**EXERCISE AIM**:
Could you reproduce all the entries under this sentence exactly, leaving the images aside?

(Saved entries)
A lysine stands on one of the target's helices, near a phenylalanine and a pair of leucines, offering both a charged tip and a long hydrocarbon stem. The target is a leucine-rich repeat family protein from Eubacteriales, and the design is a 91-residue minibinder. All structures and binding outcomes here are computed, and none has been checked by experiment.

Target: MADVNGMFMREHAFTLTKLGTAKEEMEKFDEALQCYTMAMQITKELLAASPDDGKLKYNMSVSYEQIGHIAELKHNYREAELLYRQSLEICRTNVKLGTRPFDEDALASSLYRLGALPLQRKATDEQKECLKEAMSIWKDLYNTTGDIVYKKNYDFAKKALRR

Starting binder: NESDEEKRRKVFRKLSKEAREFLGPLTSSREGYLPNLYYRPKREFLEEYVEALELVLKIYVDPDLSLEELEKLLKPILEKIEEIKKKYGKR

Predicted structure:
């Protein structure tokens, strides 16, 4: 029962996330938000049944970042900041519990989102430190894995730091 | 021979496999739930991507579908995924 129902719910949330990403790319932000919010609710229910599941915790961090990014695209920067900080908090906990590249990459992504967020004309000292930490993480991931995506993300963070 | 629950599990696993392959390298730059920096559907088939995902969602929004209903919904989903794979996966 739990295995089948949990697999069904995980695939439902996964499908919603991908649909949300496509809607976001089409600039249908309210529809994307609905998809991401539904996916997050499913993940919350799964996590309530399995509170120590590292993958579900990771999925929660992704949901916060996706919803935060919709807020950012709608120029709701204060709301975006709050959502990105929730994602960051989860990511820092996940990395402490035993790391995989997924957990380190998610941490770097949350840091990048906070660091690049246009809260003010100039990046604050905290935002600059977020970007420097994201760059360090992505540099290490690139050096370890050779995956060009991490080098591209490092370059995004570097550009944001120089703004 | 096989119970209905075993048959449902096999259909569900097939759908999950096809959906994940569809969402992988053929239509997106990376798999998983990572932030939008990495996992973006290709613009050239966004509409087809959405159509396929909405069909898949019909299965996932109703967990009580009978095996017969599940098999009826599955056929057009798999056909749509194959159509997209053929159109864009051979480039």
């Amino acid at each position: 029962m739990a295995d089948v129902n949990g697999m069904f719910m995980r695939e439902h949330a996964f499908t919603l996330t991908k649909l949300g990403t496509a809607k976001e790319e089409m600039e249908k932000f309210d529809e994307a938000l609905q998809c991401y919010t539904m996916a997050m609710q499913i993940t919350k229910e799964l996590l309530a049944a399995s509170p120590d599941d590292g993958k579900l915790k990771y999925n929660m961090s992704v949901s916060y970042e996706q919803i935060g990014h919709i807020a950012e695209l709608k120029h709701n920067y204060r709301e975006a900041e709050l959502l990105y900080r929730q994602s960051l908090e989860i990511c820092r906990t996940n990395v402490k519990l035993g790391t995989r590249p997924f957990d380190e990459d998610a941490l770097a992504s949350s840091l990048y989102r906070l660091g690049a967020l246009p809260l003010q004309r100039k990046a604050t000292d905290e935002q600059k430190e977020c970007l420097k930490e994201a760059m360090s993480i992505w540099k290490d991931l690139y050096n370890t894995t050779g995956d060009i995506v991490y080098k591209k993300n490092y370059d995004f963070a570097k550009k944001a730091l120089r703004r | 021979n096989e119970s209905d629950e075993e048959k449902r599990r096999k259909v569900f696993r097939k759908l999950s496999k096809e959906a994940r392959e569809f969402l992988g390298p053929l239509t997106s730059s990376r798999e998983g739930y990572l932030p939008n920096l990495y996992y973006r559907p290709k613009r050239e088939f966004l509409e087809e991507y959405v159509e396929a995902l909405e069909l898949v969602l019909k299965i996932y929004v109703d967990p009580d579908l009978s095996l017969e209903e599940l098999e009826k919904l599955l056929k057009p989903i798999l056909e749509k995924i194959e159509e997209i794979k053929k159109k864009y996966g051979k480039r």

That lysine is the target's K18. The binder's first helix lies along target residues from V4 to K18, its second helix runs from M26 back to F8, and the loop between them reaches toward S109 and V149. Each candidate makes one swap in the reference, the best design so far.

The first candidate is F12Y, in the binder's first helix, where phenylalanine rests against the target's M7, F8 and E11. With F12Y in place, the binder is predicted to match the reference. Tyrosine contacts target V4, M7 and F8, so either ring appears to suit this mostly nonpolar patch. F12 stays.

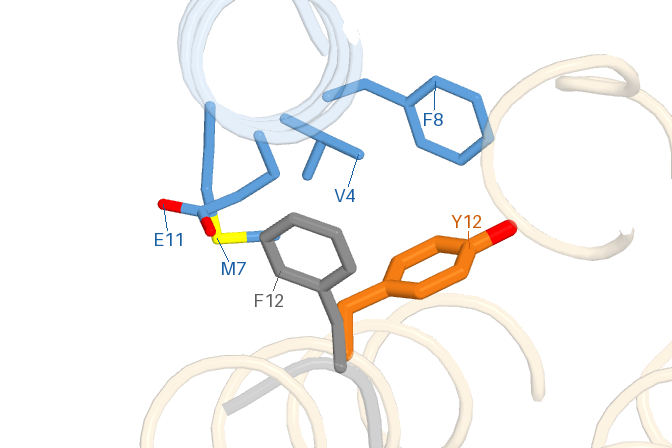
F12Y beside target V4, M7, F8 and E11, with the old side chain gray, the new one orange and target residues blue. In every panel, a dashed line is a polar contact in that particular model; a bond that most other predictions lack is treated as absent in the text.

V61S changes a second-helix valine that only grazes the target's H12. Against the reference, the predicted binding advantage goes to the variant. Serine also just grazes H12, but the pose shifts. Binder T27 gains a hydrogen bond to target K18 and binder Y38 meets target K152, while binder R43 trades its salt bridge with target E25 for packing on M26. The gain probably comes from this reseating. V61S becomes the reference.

**YOUR RESPONSE**:
A lysine stands on one of the target's helices, near a phenylalanine and a pair of leucines, offering both a charged tip and a long hydrocarbon stem. The target is a leucine-rich repeat family protein from Eubacteriales, and the design is a 91-residue minibinder. All structures and binding outcomes here are computed, and none has been checked by experiment.

Target: MADVNGMFMREHAFTLTKLGTAKEEMEKFDEALQCYTMAMQITKELLAASPDDGKLKYNMSVSYEQIGHIAELKHNYREAELLYRQSLEICRTNVKLGTRPFDEDALASSLYRLGALPLQRKATDEQKECLKEAMSIWKDLYNTTGDIVYKKNYDFAKKALRR

Starting binder: NESDEEKRRKVFRKLSKEAREFLGPLTSSREGYLPNLYYRPKREFLEEYVEALELVLKIYVDPDLSLEELEKLLKPILEKIEEIKKKYGKR

Predicted structure:
């Protein structure tokens, strides 16, 4: 029962996330938000049944970042900041519990989102430190894995730091 | 021979496999739930991507579908995924 129902719910949330990403790319932000919010609710229910599941915790961090990014695209920067900080908090906990590249990459992504967020004309000292930490993480991931995506993300963070 | 629950599990696993392959390298730059920096559907088939995902969602929004209903919904989903794979996966 739990295995089948949990697999069904995980695939439902996964499908919603991908649909949300496509809607976001089409600039249908309210529809994307609905998809991401539904996916997050499913993940919350799964996590309530399995509170120590590292993958579900990771999925929660992704949901916060996706919803935060919709807020950012709608120029709701204060709301975006709050959502990105929730994602960051989860990511820092996940990395402490035993790391995989997924957990380190998610941490770097949350840091990048906070660091690049246009809260003010100039990046604050905290935002600059977020970007420097994201760059360090992505540099290490690139050096370890050779995956060009991490080098591209490092370059995004570097550009944001120089703004 | 096989119970209905075993048959449902096999259909569900097939759908999950096809959906994940569809969402992988053929239509997106990376798999998983990572932030939008990495996992973006290709613009050239966004509409087809959405159509396929909405069909898949019909299965996932109703967990009580009978095996017969599940098999009826599955056929057009798999056909749509194959159509997209053929159109864009051979480039």
């Amino acid at each position: 029962m739990a295995d089948v129902n949990g697999m069904f719910m995980r695939e439902h949330a996964f499908t919603l996330t991908k649909l949300g990403t496509a809607k976001e790319e089409m600039e249908k932000f309210d529809e994307a938000l609905q998809c991401y919010t539904m996916a997050m609710q499913i993940t919350k229910e799964l996590l309530a049944a399995s509170p120590d599941d590292g993958k579900l915790k990771y999925n929660m961090s992704v949901s916060y970042e996706q919803i935060g990014h919709i807020a950012e695209l709608k120029h709701n920067y204060r709301e975006a900041e709050l959502l990105y900080r929730q994602s960051l908090e989860i990511c820092r906990t996940n990395v402490k519990l035993g790391t995989r590249p997924f957990d380190e990459d998610a941490l770097a992504s949350s840091l990048y989102r906070l660091g690049a967020l246009p809260l003010q004309r100039k990046a604050t000292d905290e935002q600059k430190e977020c970007l420097k930490e994201a760059m360090s993480i992505w540099k290490d991931l690139y050096n370890t894995t050779g995956d060009i995506v991490y080098k591209k993300n490092y370059d995004f963070a570097k550009k944001a730091l120089r703004r | 021979n096989e119970s209905d629950e075993e048959k449902r599990r096999k259909v569900f696993r097939k759908l999950s496999k096809e959906a994940r392959e569809f969402l992988g390298p053929l239509t997106s730059s990376r798999e998983g739930y990572l932030p939008n920096l990495y996992y973006r559907p290709k613009r050239e088939f966004l509409e087809e991507y959405v159509e396929a995902l909405e069909l898949v969602l019909k299965i996932y929004v109703d967990p009580d579908l009978s095996l017969e209903e599940l098999e009826k919904l599955l056929k057009p989903i798999l056909e749509k995924i194959e159509e997209i794979k053929k159109k864009y996966g051979k480039r």

That lysine is the target's K18. The binder's first helix lies along target residues from V4 to K18, its second helix runs from M26 back to F8, and the loop between them reaches toward S109 and V149. Each candidate makes one swap in the reference, the best design so far.

The first candidate is F12Y, in the binder's first helix, where phenylalanine rests against the target's M7, F8 and E11. With F12Y in place, the binder is predicted to match the reference. Tyrosine contacts target V4, M7 and F8, so either ring appears to suit this mostly nonpolar patch. F12 stays.

F12Y beside target V4, M7, F8 and E11, with the old side chain gray, the new one orange and target residues blue. In every panel, a dashed line is a polar contact in that particular model; a bond that most other predictions lack is treated as absent in the text.

V61S changes a second-helix valine that only grazes the target's H12. Against the reference, the predicted binding advantage goes to the variant. Serine also just grazes H12, but the pose shifts. Binder T27 gains a hydrogen bond to target K18 and binder Y38 meets target K152, while binder R43 trades its salt bridge with target E25 for packing on M26. The gain probably comes from this reseating. V61S becomes the reference.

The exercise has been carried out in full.